Problematizing Curricula
Drawing for Socialists
Paper Presentation in a Themed Session Mike Mosher
Drawing for Socialists defends the act of drawing in 2018 as a potential act of social liberation, via personal empowerment. Through drawing, an artist seizes a moment of experience in the world, a person, place or object in a unique balance of objectivity and subjectivity. Its gestalt communication can then further progressive collective action. The talk will examine public barriers to drawing. Beginning students are often frozen with perfectionism. Yet there is the 800-pound gorilla of photography, and its impact (depicting capitalist commodities, inspiring statist sentimentalities) upon a century-and-a-half of representation. I offer a classroom-tested step-by-step Beginning Drawing semester syllabus, each exercise building new skills upon its predecessor (at its end, the gorilla is addressed). This is followed with an Intermediate/Advanced program to broaden skills and perception. Drawing also nourishes the critical, sometimes collective media of the comics, of community murals, and even fine-art installations.
Choreographer as Teacher, Teacher as Choreographer: Identity and Practice in the Postsecondary Setting
Paper Presentation in a Themed Session Rebecca Gose
College level dance students commonly participate in faculty (or guest-led) choreographic processes and their culminating performances. As an applied and often required learning experience, it is thought to develop the essential skills needed as performers, choreographers and teachers. Pedagogically, however, many gaps exist in understanding and defining what is being taught and learned in this unique setting. Recent relevant literature problematizes the roles of and relationships between choreographer and student in this choreographic process (Butterworth, 2004), the effect of student perceptions about learning and rehearsal (Haines & Torres, 2016), as well as the ethic of care between the teacher-as-choreographer and the student (Gose & Siemietkowski, in press). Using these investigations as a starting point towards further understanding, this paper will overview a phenomenological investigation into the perceptions, experiences, beliefs, and objectives of teachers-as-choreographers in a postsecondary setting. Lines of inquiry include: What are the primary instructional practices used in this unique choreographic setting? What kinds of pedagogical thinking is a choreographer employing? What are the teacher-as-choreographer’s implicit perceptions or beliefs that help shape this process? How might choreographic and pedagogical goals intersect, collide, or coincide?

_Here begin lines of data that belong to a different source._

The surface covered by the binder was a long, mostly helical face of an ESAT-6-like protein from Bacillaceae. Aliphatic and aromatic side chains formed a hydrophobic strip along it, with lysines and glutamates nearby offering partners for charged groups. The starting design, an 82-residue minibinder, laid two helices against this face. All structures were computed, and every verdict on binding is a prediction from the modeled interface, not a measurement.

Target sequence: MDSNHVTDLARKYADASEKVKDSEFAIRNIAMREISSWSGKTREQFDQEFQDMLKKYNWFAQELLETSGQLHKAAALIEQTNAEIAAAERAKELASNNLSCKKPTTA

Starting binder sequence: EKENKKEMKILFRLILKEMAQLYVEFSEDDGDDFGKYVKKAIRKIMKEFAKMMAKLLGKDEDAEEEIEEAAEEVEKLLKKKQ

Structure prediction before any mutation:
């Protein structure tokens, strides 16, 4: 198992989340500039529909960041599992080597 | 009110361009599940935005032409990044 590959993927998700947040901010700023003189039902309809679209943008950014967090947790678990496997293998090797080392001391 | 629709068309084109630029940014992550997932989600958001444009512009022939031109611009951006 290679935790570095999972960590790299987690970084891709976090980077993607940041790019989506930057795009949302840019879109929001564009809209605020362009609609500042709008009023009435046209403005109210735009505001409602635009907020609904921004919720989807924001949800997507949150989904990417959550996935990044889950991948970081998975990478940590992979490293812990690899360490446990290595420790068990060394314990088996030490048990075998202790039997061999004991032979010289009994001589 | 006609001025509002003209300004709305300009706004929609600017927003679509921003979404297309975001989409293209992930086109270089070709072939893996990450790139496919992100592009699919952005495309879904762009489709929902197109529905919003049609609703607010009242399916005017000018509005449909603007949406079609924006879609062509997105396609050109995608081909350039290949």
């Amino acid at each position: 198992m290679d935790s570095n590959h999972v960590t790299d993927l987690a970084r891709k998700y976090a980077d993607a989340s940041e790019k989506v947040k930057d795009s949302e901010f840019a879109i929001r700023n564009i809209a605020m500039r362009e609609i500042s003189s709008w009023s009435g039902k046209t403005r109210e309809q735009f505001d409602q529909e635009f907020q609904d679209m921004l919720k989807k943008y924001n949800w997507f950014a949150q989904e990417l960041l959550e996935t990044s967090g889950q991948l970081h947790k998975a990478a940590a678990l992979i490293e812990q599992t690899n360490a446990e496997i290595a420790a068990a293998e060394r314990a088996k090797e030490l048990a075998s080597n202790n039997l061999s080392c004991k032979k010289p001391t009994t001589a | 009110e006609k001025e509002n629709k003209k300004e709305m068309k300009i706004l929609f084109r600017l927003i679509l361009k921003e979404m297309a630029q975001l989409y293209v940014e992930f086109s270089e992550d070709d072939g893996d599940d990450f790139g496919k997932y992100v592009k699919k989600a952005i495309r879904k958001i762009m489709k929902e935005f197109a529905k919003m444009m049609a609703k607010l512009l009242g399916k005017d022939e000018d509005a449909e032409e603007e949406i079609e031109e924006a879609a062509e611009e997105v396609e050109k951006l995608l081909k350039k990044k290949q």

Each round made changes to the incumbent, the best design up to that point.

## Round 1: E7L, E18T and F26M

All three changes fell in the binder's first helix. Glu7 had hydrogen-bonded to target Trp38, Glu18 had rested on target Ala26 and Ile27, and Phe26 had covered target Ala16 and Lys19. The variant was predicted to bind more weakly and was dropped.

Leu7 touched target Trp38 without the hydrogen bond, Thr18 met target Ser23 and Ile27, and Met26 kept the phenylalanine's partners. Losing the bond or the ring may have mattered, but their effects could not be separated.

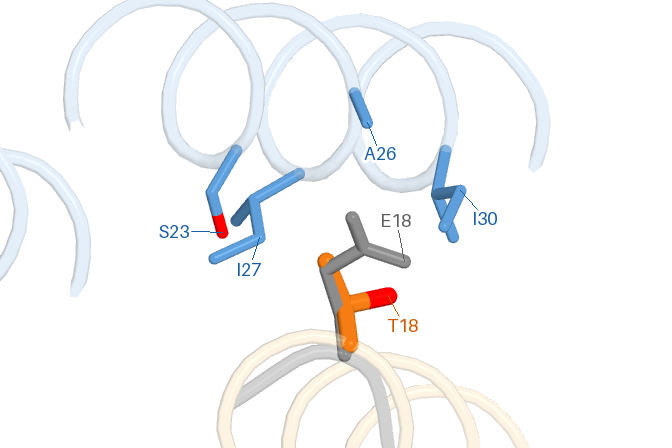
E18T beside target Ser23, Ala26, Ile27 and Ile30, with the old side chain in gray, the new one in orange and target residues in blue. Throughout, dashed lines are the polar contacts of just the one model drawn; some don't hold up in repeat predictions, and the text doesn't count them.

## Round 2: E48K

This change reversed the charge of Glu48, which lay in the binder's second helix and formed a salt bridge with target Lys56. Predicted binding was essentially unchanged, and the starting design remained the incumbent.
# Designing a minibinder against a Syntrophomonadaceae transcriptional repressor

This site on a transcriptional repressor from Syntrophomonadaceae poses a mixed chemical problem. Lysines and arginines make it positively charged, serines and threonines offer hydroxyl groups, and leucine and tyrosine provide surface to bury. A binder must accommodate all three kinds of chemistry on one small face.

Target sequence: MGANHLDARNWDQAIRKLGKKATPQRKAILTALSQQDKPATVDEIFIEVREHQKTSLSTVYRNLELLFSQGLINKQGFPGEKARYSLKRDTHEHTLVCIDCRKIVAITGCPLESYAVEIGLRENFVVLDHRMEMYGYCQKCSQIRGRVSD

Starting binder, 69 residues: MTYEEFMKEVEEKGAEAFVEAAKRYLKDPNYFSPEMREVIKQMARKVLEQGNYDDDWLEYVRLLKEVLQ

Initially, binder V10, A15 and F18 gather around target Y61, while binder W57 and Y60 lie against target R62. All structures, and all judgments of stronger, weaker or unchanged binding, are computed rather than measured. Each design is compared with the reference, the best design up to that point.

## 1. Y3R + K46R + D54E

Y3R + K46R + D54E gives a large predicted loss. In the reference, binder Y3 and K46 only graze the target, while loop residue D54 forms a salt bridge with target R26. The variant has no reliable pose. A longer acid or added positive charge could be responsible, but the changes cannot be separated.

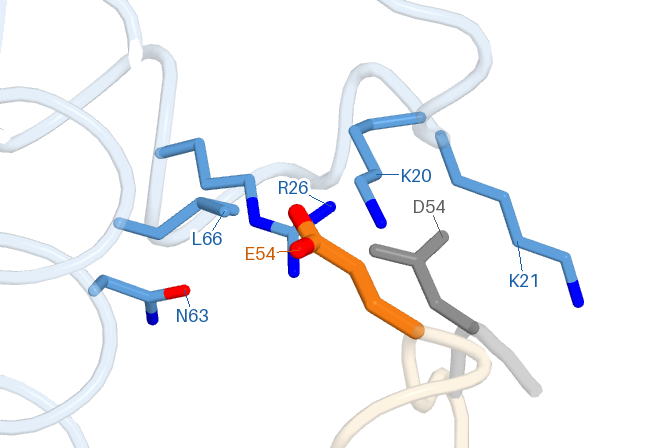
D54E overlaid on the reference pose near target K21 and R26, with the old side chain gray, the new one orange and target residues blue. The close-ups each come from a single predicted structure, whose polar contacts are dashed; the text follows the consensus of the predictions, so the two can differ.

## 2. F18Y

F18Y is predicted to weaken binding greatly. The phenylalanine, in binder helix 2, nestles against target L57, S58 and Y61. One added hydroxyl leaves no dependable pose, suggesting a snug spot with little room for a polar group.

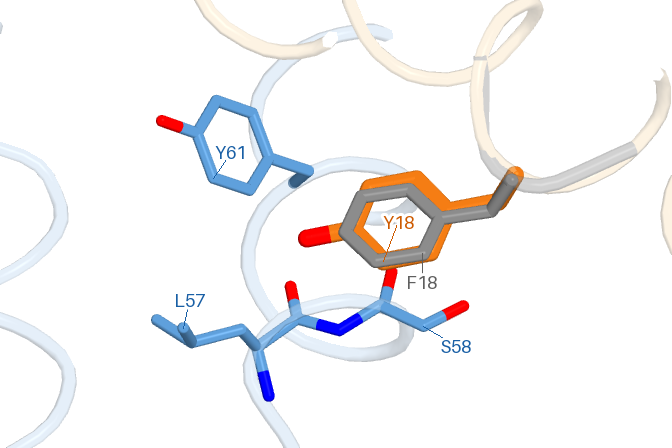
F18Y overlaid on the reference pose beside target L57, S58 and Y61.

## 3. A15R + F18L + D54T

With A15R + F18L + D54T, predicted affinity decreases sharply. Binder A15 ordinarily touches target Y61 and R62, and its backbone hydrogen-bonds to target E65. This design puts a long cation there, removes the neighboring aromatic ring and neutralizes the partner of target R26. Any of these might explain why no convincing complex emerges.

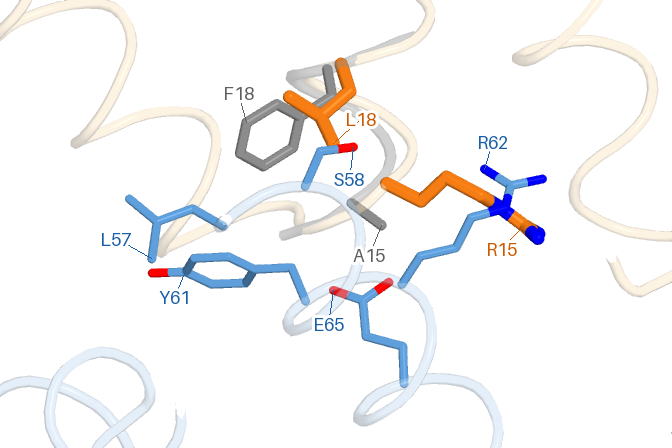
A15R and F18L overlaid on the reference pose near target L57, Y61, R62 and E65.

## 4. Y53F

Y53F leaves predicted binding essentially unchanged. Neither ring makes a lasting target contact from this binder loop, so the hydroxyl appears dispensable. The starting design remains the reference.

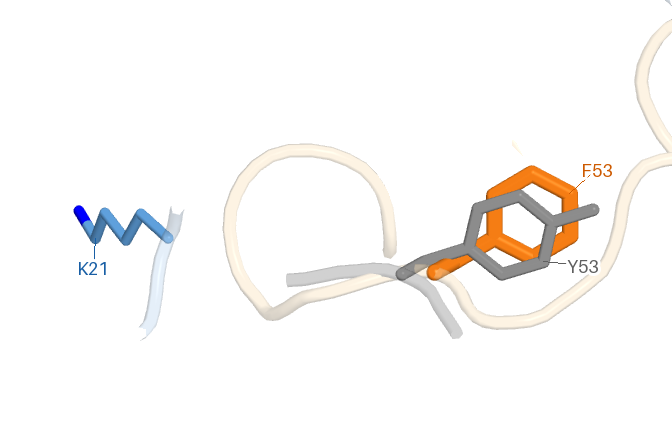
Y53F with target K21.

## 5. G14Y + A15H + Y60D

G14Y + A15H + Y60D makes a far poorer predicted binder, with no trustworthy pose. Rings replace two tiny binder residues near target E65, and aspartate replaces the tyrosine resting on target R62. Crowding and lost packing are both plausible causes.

Rudolf Laban's Diagonal Scale as a Foundation for Creative Movement Practice
Paper Presentation in a Themed Session Whitney Moncrief
While leading various movement classes in schools across the Midwest, I have found an overall consistency in a lack of spatial awareness as well as an inability to explore creative ways to construct movement. I have recently been exploring a practical approach to create an accessible way for students to incorporate and explore various developmental movement practices. The development of implementing Rudolf Laban’s Diagonal Scale into the teaching approach by two elementary school teachers over the last year has provided a foundation for building language, spatial awareness, effort modulation, and space harmony for these students. Just as Anne Green Gilbert’s Brain Dance is used for cognitive balance and allows students to be more expressive and articulate in movement, Laban’s Diagonal Scale can provide a blueprint for dance choreography, as well as a steppingstone in finding personal movement preferences and vocabulary. This paper provides examples of creative ways to implement Laban’s Diagonal Scale into movement games in elementary school classrooms. By using the Diagonal Scale as a blueprint for creative movement games, will the students become more spatially aware? Will students use the scale as a skeleton for creating movement sequences? Will Laban’s Diagonal Scale provide a better sense of self expression and confidence?